Assad non riesce ancora a vincere in Siria e la Russia è ancora isolata dall’Occidente, che non ha mai risposto alle sue richieste implicite di un grande affare, nel quale l’Occidente accetta il suo aiuto in Siria e perdona le sue azioni in Ucraina. Il suo ritiro dalla Siria adesso (se si verificherà veramente) è allo stesso tempo una dichiarazione di sconfitta quanto di vittoria.
La Siria non ha rappresentato neanche la vittoria politica domestica in cui Putin sperava. Nel 2014 era intervenuto in Ucraina e si rivelò così popolare tra i Russi che la popolarità di Putin andò alle stelle - qualcosa che non era solo un momento positivo per Putin ma che aiutò effettivamente il suo regime a sopravvivere l’opprimente crisi economica.
Ma l’euforia della Russia nei confronti dell’intervento in Ucraina scemerà inevitabilmente e l’economia russa è ancora spazzatura da bruciare, quindi se Putin vuole essere sicuro che del suo governo deve raggiungere un'altra grossa vittoria politica. La Siria non lo sarebbe mai stata. Il supporto pubblico alla guerra era inizialmente basso e, anche se dopo è cresciuto, non è mai stato popolare come contro l’Ucraina. I media di stato, spesso dei buoni indicatori del pensiero del Cremlino, stanno dipingendo la guerra come una vittoria - ma anche come alla sua conclusione.

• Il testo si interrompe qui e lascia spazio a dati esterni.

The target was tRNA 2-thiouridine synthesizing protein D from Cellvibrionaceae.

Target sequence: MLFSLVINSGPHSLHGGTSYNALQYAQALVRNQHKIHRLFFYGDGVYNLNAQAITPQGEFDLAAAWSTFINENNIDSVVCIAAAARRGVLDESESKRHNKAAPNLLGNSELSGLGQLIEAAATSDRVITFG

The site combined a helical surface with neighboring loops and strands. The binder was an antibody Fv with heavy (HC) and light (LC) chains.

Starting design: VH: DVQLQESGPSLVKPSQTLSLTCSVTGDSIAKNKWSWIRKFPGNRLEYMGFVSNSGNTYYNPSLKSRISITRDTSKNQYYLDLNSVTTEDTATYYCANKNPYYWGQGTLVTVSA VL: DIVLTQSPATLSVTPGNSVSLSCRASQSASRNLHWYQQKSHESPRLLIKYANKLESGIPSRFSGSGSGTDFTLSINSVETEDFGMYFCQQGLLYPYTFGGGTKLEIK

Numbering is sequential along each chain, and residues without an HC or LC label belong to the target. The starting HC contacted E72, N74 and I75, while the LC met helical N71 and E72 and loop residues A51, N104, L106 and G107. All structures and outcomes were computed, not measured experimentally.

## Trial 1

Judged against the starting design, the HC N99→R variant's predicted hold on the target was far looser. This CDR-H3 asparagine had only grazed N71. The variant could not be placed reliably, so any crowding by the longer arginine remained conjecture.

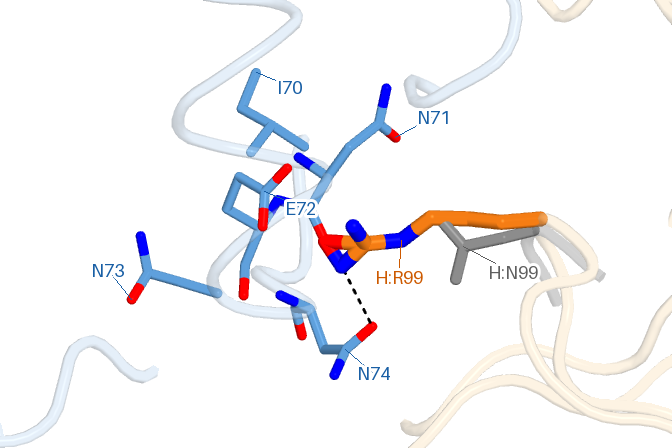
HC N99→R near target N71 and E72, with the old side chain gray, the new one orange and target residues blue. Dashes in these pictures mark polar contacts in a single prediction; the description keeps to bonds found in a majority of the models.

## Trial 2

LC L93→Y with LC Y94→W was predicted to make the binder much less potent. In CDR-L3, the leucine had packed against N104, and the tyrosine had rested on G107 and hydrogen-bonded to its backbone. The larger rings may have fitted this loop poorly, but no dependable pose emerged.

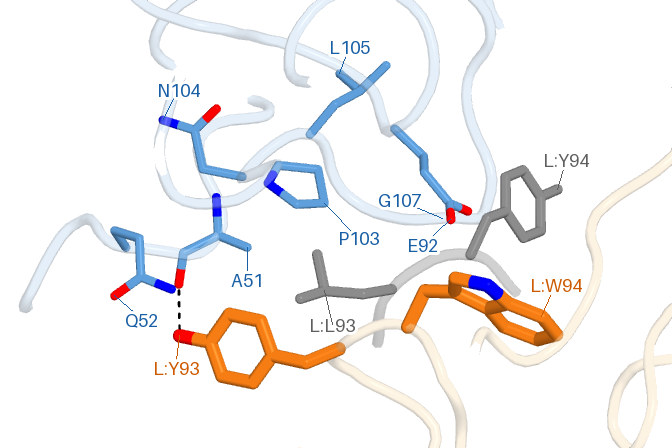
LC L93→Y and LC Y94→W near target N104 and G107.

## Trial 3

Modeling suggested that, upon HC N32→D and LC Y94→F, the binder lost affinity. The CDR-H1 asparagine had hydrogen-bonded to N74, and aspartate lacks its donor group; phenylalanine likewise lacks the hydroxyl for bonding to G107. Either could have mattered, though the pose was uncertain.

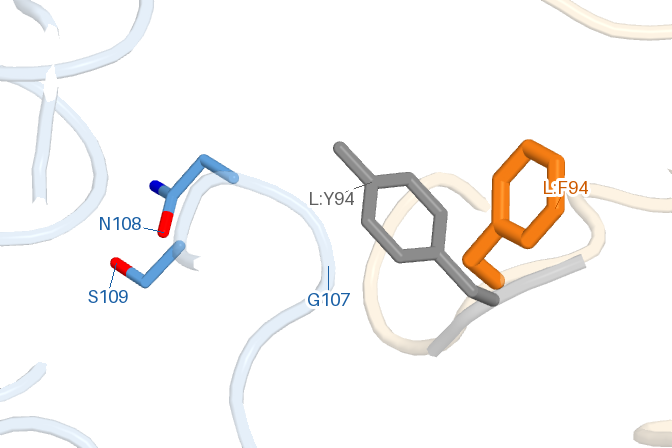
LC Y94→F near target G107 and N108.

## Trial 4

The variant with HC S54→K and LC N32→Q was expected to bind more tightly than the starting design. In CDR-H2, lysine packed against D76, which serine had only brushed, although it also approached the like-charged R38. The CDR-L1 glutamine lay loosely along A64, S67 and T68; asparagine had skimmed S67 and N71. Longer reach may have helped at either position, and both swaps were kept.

A fronte di tutti i suoi guai, la Russia è, nel migliore dei casi, tornata alla situazione del 2014: quando il suo alleato Bashar al-Assad non stava né vincendo né perdendo nello stallo in Siria; quando la Russia, con la sua economia che affondava e l'influenza che scemava, era isolata e sanzionata, dall’Occidente; e quando Putin aveva solo una guerra all’estero di cui preoccuparsi. Quella è la linea di fondo a cui la Russia ha voluto tornare così duramente. Ma sembra esserci riuscita.